Gogobot is a San Francisco based startup founded by MySpace’s former International GM Travis Katz and Ori Zaltzman, the former Chief Architect of Yahoo Search BOSS. The startup opened up its public beta in early December 2010 and its growth has been astonishing, with a new member joining the site every 15 seconds, on average. After just 18 months since launch, Gogobot is today announcing its 1 millionth registered user along with some pretty competitive stats.

Since launch, more than 5 million places have been shared on the service, with Gogobot’s mobile app and a partnership with Foursquare cited as a major driver of this growth. Since launching the iPhone app in October, the number of reviews submitted by users has doubled each day, the number of trip plans created has doubled each day and the number of photos uploaded by users each day has increased by a magnitude of 5x.

User Profile

To sign up for Gogobot, use your Facebook, Twitter or email and then start searching for travel recommendations from your friends and browse the top recommendations (e.g. London restaurants) from the entire Gogobot community. You can also post questions within the Gogobot community and out to friends on your social networks like “Where should I go in Thailand?”.

Katz had the idea for Gogobot while he was living in London and taking frequent weekend trips around Europe with his wife. “We’d say, ‘Let’s go some place we’ve never been before,’ and we’d look on the map at the South of France and spend all day researching. And every single time we’d find ourselves 8 hours later with no idea of where we were going,” says Katz. “I realized that something is badly broken if it’s impossible to plan travel on the Internet.” After a 3 month hiatus in Hawaii, Katz quit MySpace and moved back to Silicon Valley to get started building a solution to his troubles. The company’s headquarters remain there today with an office in London.

Unlike TripAdvisor (which has come under fire recently for its fraudulent reviews), Gogobot was born in the post-Facebook era and baked social in right from the start. It’s part of an entirely new generation of social companies — like Zygna, Spotify and Highlight — that’s been able to beat out the dinosaurs by leveraging the social graph.

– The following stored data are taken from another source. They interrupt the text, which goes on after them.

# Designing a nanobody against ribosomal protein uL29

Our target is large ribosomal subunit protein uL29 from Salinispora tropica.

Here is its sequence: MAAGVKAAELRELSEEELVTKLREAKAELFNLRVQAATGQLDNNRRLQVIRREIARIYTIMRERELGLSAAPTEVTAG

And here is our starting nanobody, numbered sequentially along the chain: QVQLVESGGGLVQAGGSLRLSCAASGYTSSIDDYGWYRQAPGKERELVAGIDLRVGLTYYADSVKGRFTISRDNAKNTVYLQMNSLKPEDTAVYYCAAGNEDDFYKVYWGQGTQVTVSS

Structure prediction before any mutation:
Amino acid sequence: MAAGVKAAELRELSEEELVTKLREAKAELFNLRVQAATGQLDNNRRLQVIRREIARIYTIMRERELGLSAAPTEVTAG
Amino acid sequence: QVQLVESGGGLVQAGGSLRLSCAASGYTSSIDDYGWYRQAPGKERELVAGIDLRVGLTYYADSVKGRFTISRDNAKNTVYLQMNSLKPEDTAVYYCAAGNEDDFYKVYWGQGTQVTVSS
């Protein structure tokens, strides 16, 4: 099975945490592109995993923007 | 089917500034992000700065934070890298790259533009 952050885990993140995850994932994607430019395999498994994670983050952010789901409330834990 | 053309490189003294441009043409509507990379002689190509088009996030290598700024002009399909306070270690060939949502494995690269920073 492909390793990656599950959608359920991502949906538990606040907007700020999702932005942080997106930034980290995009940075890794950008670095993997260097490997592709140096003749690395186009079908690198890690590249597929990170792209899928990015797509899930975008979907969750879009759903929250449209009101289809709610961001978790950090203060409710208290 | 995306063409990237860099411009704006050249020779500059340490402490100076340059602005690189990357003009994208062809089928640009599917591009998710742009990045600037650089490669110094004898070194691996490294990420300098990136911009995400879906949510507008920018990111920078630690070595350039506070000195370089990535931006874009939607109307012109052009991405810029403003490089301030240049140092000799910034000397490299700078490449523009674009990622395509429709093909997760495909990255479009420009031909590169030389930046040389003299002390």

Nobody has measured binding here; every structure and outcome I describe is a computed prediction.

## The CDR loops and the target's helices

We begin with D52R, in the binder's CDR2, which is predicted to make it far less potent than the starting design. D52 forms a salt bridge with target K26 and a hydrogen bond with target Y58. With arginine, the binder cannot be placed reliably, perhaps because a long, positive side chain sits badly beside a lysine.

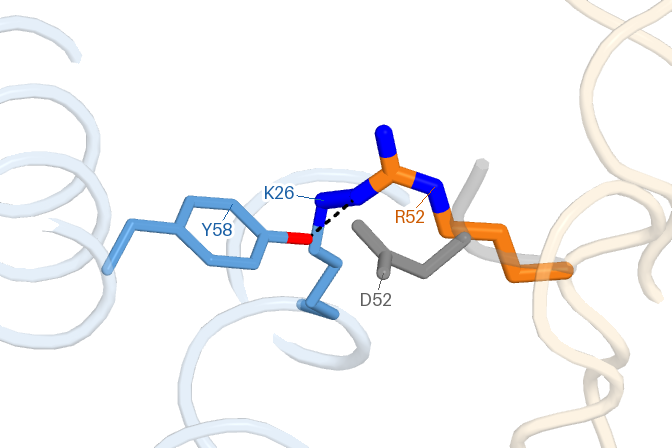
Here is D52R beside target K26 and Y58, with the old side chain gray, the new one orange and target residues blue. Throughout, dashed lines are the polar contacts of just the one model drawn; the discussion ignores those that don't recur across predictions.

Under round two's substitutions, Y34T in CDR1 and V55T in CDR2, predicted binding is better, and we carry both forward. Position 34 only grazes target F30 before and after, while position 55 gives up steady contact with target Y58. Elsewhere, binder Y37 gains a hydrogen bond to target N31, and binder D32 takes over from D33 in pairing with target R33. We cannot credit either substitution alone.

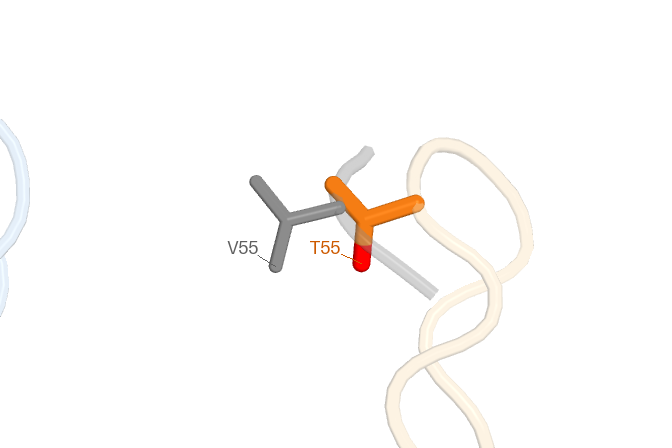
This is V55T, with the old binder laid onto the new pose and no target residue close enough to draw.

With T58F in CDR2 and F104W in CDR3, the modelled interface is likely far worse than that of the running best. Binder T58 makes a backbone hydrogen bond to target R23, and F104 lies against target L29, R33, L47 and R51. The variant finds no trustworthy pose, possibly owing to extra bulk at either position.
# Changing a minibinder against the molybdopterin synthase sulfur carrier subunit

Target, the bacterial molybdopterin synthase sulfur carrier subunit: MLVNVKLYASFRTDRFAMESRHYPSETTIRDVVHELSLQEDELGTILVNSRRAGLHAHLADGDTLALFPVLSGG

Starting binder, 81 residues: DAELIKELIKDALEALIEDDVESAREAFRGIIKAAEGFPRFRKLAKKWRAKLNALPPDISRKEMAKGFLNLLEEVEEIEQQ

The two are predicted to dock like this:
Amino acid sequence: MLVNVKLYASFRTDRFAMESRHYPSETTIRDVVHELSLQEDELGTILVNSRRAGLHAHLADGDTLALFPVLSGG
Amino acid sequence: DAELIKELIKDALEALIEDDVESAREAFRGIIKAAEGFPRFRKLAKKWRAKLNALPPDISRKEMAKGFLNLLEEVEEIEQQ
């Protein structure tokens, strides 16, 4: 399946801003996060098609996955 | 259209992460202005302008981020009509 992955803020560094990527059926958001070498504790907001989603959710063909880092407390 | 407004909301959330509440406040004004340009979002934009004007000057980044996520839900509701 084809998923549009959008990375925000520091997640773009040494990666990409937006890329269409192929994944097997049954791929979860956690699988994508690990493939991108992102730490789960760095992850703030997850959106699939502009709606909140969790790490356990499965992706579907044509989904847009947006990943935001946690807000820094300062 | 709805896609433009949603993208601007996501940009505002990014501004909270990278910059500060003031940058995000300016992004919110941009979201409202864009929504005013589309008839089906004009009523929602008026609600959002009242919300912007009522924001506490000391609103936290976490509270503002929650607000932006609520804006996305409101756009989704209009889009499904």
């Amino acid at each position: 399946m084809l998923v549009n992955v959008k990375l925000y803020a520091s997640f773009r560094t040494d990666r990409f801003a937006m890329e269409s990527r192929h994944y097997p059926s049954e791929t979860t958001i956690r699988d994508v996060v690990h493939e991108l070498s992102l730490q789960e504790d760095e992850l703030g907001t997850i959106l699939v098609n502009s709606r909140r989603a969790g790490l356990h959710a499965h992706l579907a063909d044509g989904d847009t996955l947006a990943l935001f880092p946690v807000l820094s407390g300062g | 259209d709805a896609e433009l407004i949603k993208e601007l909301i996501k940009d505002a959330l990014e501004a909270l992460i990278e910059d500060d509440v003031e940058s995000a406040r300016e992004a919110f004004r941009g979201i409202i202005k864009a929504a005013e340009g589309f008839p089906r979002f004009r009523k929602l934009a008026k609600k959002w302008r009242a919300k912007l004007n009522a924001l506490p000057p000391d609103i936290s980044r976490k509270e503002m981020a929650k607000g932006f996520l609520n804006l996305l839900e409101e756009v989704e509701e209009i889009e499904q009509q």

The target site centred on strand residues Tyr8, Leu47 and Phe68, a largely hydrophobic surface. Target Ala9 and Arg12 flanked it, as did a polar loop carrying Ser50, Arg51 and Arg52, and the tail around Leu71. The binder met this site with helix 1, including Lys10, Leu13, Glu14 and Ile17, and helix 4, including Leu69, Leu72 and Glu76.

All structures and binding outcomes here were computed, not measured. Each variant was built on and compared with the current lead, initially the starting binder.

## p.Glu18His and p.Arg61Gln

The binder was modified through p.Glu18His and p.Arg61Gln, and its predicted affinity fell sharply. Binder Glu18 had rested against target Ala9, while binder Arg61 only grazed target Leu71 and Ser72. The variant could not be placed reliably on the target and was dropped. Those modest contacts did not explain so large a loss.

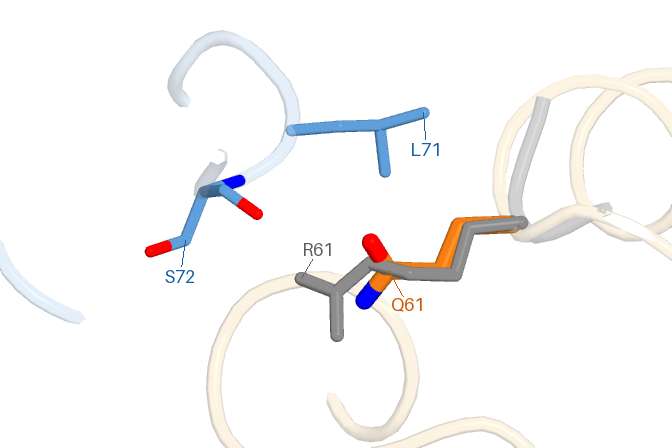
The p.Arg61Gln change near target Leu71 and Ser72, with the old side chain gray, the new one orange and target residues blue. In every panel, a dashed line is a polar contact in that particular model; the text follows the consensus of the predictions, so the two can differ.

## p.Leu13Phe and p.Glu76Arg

Early on, Gogobot scored major partnerships with the top travel booking sites including Expedia, Kayak, Orbitz, Priceline and Hotels.com positioning Gogobot to be the number one social platform for travel and wanderlust exploration. According to the Katz, in addition to driving 30 times more traffic than all of its rivals (like Wanderfly, Trippy and Gtrot) put together, Gogobot has secured 4 times more funding over the last 18 months — $19M — than all of its rivals combined.

“The million registered user milestone makes us the first site in the social travel space to get to critical mass, which is really important for a social product. Lots of people launch social companies but unless they have a massive user base, it will never be social enough. You need to have people posting, responding, commenting and caring. And we were the first company to get to there in our space,” says Katz.

With a clean design, intuitive user experience and $19 million in funding from Battery Ventures, Redpoint Ventures and Innovation Endeavors, Gogobot’s 1 million strong traveler community is worth perusing before you plan your next vacation.